“皇上为何不信臣妾和明妃所说的话?”
“皇上怎么就能断定,躺在冰棺中的那位是韩以晴,在宫里的那位不是韩以晴呢?”
晏修正要说话。
“明明韩以晴不是普通人,她擅长易容不说,她还会巫术,她若想成为另外一个人,是一件很简单的事情。”
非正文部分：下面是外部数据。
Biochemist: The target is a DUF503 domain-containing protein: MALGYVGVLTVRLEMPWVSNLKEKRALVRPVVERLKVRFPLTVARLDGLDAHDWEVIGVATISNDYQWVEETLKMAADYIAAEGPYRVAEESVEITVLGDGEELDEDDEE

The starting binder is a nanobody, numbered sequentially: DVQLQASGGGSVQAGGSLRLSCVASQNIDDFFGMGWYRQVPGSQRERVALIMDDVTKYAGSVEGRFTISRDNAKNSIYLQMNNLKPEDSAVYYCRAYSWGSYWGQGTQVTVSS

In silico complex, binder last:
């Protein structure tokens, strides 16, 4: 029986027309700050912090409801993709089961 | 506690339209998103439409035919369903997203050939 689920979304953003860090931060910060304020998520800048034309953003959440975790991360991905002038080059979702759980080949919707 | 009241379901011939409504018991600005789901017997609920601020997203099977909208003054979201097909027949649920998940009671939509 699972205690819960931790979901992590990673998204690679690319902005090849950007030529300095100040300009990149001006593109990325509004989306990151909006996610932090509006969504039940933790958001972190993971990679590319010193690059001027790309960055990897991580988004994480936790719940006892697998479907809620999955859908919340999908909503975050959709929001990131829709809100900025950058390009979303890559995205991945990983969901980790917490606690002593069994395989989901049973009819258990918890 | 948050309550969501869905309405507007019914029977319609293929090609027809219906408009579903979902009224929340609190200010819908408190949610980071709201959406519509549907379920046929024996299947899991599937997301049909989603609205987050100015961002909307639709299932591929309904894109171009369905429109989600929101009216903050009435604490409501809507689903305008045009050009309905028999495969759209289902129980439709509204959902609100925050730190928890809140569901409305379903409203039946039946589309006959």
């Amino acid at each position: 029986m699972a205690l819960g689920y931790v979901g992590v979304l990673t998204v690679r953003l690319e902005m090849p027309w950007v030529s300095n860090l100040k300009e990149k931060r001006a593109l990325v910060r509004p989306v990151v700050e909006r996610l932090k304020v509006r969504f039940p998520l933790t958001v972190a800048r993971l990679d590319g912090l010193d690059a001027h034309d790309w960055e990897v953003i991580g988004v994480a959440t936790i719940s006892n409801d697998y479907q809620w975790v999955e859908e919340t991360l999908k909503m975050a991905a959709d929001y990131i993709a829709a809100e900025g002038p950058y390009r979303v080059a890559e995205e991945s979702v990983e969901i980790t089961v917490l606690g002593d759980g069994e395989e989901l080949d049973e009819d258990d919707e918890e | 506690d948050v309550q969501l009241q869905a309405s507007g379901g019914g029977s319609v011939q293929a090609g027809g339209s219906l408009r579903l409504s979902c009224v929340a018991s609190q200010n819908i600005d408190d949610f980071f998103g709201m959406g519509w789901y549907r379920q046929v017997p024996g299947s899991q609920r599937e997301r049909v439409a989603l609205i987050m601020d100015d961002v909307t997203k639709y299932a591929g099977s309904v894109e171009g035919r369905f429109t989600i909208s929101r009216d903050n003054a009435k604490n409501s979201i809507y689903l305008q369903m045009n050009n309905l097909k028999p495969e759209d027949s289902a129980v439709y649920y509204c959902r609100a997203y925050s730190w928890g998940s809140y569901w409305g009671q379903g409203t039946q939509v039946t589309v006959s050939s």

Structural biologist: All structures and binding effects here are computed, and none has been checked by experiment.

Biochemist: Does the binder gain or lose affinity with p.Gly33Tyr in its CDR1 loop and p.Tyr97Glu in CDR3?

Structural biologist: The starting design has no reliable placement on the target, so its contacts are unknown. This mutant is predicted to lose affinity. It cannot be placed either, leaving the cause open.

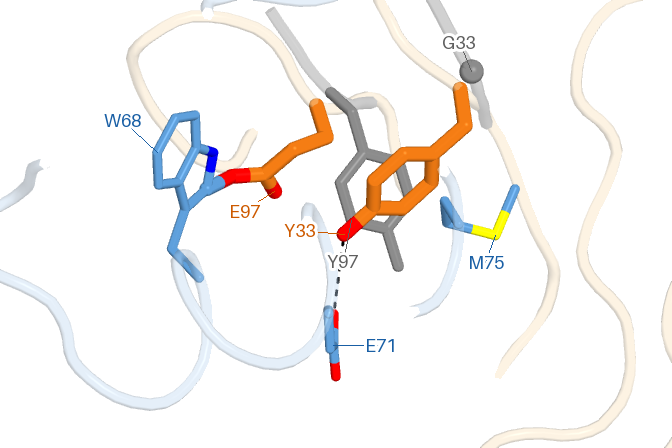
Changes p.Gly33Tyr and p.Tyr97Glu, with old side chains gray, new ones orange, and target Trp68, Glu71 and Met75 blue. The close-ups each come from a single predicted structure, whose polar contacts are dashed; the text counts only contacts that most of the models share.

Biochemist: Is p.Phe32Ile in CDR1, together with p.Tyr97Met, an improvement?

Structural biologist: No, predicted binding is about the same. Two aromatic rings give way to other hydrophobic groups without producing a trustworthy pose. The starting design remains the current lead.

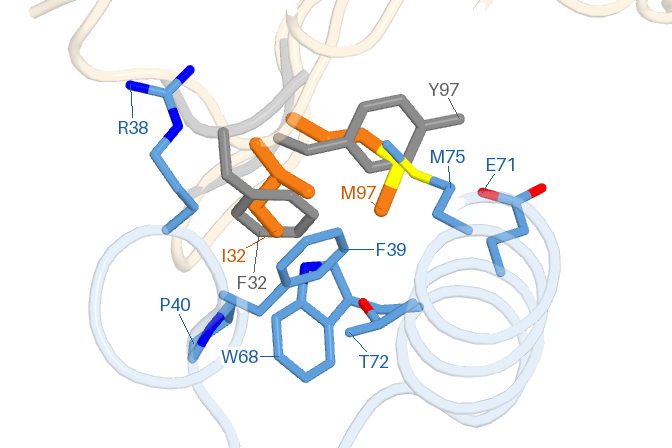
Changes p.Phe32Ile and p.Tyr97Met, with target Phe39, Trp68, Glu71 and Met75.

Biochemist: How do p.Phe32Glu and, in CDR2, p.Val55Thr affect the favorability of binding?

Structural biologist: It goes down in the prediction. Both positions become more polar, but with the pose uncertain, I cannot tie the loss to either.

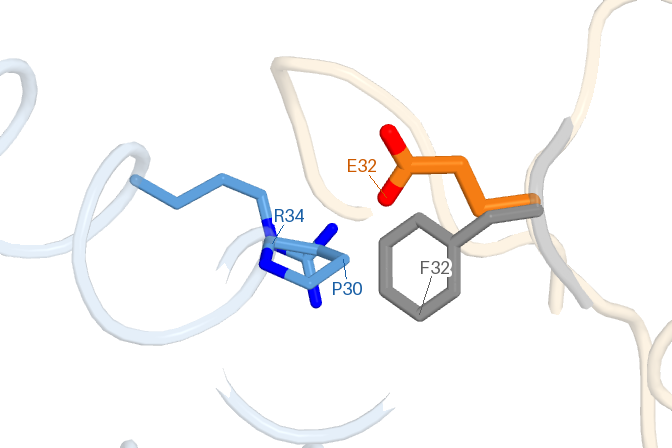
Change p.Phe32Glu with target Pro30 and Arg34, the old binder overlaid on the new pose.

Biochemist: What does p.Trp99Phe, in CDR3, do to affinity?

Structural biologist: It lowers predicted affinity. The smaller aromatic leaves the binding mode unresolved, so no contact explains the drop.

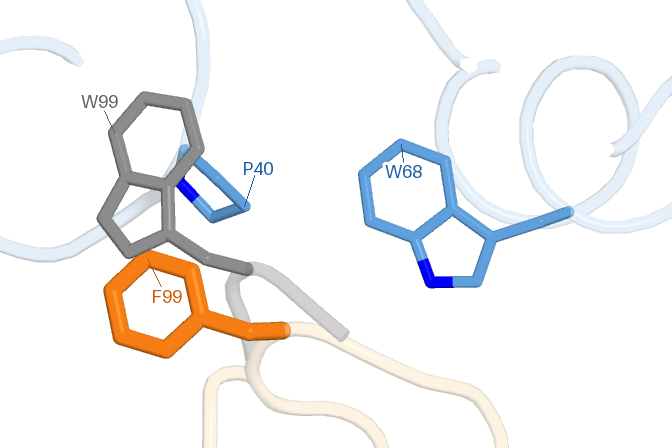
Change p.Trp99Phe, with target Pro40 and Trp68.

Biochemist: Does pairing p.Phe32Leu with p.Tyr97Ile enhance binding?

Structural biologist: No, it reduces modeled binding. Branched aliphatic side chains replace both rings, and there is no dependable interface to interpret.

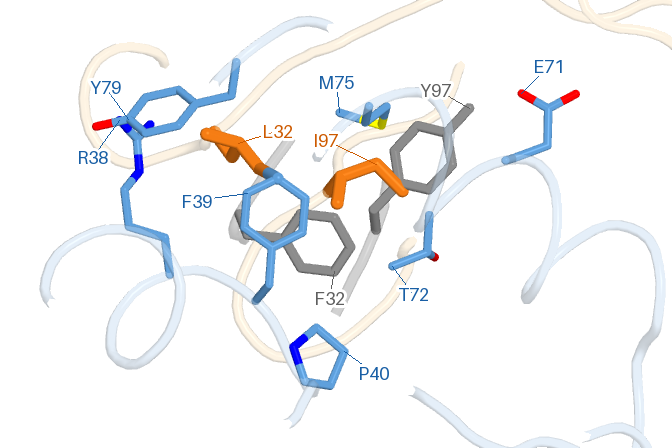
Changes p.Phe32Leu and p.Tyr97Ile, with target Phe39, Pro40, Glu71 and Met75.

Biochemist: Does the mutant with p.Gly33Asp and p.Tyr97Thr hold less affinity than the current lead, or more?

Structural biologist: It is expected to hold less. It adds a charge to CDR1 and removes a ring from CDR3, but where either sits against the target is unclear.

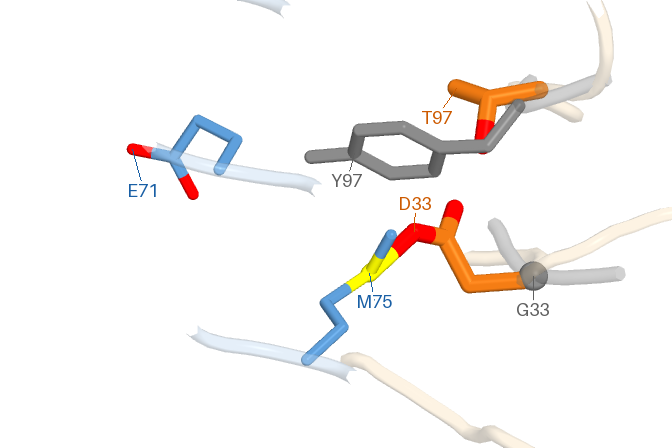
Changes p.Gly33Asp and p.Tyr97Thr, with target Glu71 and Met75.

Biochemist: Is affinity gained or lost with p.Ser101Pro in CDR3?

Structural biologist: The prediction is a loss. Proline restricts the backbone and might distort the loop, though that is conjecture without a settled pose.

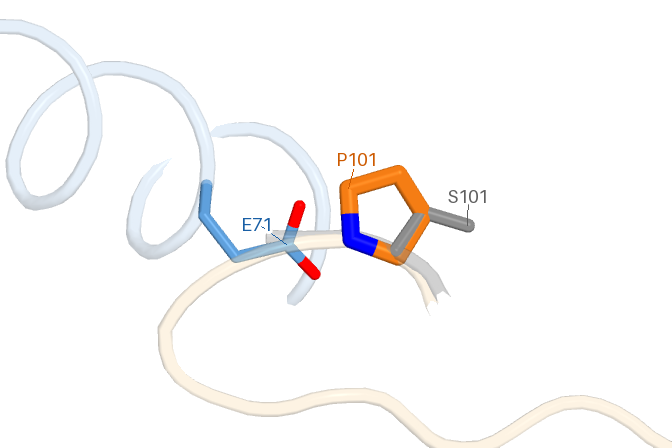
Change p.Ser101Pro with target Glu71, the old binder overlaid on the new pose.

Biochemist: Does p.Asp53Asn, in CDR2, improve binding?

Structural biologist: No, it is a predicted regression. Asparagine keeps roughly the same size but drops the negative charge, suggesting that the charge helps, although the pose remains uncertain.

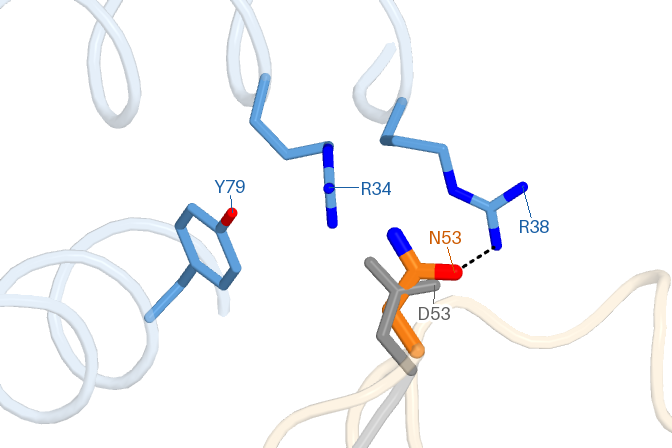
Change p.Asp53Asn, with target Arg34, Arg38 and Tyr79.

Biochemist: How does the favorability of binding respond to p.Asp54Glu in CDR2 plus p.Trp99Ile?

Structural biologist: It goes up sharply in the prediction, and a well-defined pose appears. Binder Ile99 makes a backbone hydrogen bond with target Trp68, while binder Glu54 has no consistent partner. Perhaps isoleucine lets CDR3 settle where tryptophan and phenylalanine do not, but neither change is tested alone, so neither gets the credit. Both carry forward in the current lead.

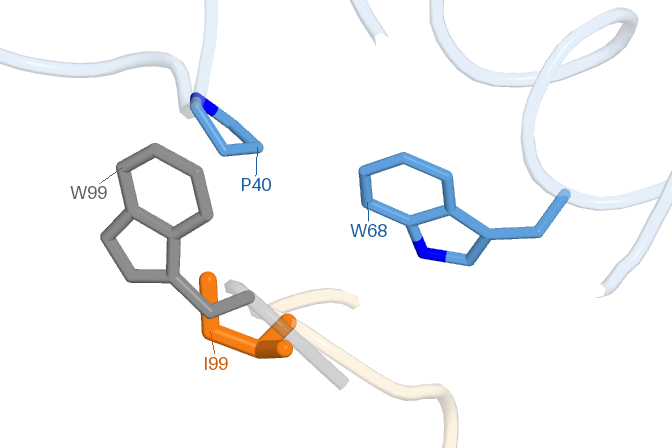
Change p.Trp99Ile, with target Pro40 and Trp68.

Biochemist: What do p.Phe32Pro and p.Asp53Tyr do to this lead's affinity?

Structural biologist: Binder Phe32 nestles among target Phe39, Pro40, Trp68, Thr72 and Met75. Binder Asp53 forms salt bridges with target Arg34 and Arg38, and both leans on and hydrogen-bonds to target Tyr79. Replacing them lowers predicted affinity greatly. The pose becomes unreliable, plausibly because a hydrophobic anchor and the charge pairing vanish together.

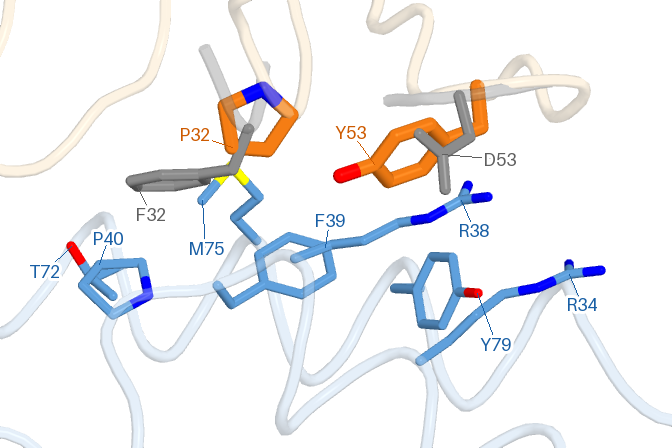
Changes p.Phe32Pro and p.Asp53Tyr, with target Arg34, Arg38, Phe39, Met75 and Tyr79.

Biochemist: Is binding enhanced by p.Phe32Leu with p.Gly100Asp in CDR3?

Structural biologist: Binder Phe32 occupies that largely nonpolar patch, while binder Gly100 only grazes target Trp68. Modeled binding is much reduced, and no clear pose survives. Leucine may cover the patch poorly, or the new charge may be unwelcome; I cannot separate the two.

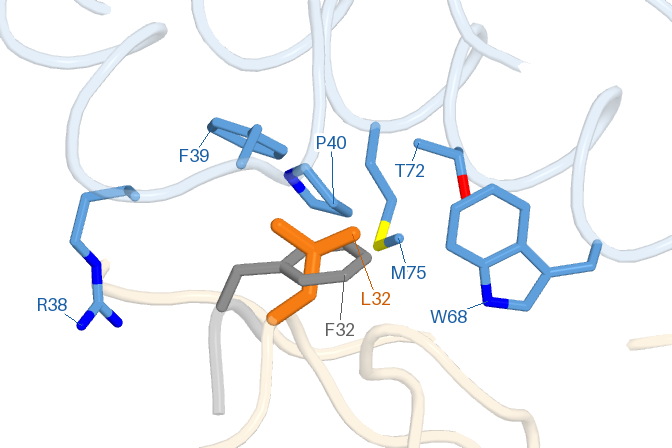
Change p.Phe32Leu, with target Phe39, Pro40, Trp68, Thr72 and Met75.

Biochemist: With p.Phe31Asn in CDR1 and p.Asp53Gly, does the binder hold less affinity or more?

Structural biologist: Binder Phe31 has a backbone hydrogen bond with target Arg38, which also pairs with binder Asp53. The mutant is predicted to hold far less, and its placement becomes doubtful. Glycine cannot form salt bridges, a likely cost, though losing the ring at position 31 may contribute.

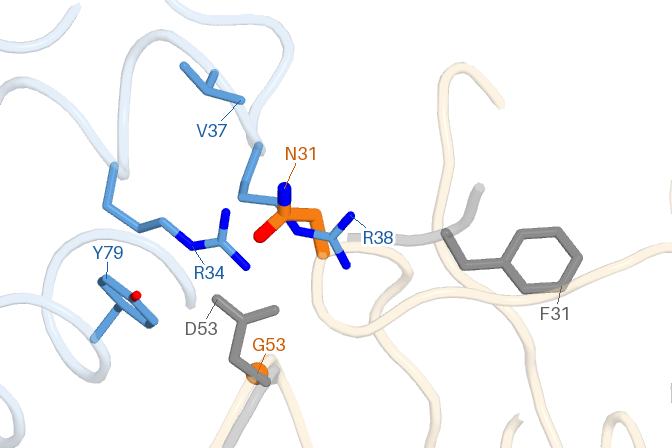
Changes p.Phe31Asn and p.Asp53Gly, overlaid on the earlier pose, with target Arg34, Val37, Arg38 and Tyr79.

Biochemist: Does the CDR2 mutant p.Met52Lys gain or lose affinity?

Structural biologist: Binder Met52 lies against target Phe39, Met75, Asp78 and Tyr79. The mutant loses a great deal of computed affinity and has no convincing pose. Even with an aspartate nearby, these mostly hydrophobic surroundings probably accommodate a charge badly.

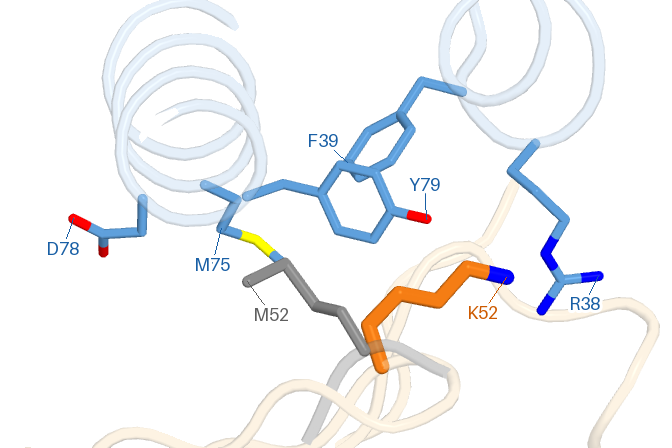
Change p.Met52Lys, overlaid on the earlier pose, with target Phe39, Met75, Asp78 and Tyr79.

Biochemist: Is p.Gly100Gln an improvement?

黎妤儿不给晏修说话的继续,樱桃小嘴“叭叭叭”地说个不停。
晏修:……
“皇上,像韩以晴这样的人,她不会轻易死去的。”
“一个无用之人,会令晏恒折损左膀右臂也要从宫中救出去吗?”
晏修:……
“皇上为何不说话?”
晏修:“妤儿,没有给朕说话的机会。”
“噢。”黎妤儿口渴了,端起茶碗喝茶解渴:“那皇上说吧。”
晏修:……
他觉着,自己什么都不说,也挺好的。
一盏茶喝完,晏修还在看着她,没有说话的意思。
那种她明明有很多的话想要与你分辨,可你却装聋作哑的不给予回应的表现,令黎妤儿心里的火“蹭蹭蹭”地往上窜。
“皇上!”
茶碗被黎妤儿重重地放在了桌子上,她加重语气,沉着一张小脸看他。
“妤儿莫气。”
晏修条件反射。
“臣妾哪里气了?”黎妤儿冷哼:“臣妾可不敢生气,您可是皇上!”
晏修:……
完了,真生气了,都用上敬语了。
就因为他之前说得话让妤儿误会了他怀疑明妃?
“是朕的不是,但朕真的没有怀疑明妃,可能是朕在言语上的表达不太妥当,妤儿不要再因此事生气了,朕道歉。”
晏修目光柔和,语气轻柔地道歉。
黎妤儿睁大眼睛:“皇上竟然以为臣妾因为此事生气?你,你怎么能这么想臣妾?你,你太过分了!”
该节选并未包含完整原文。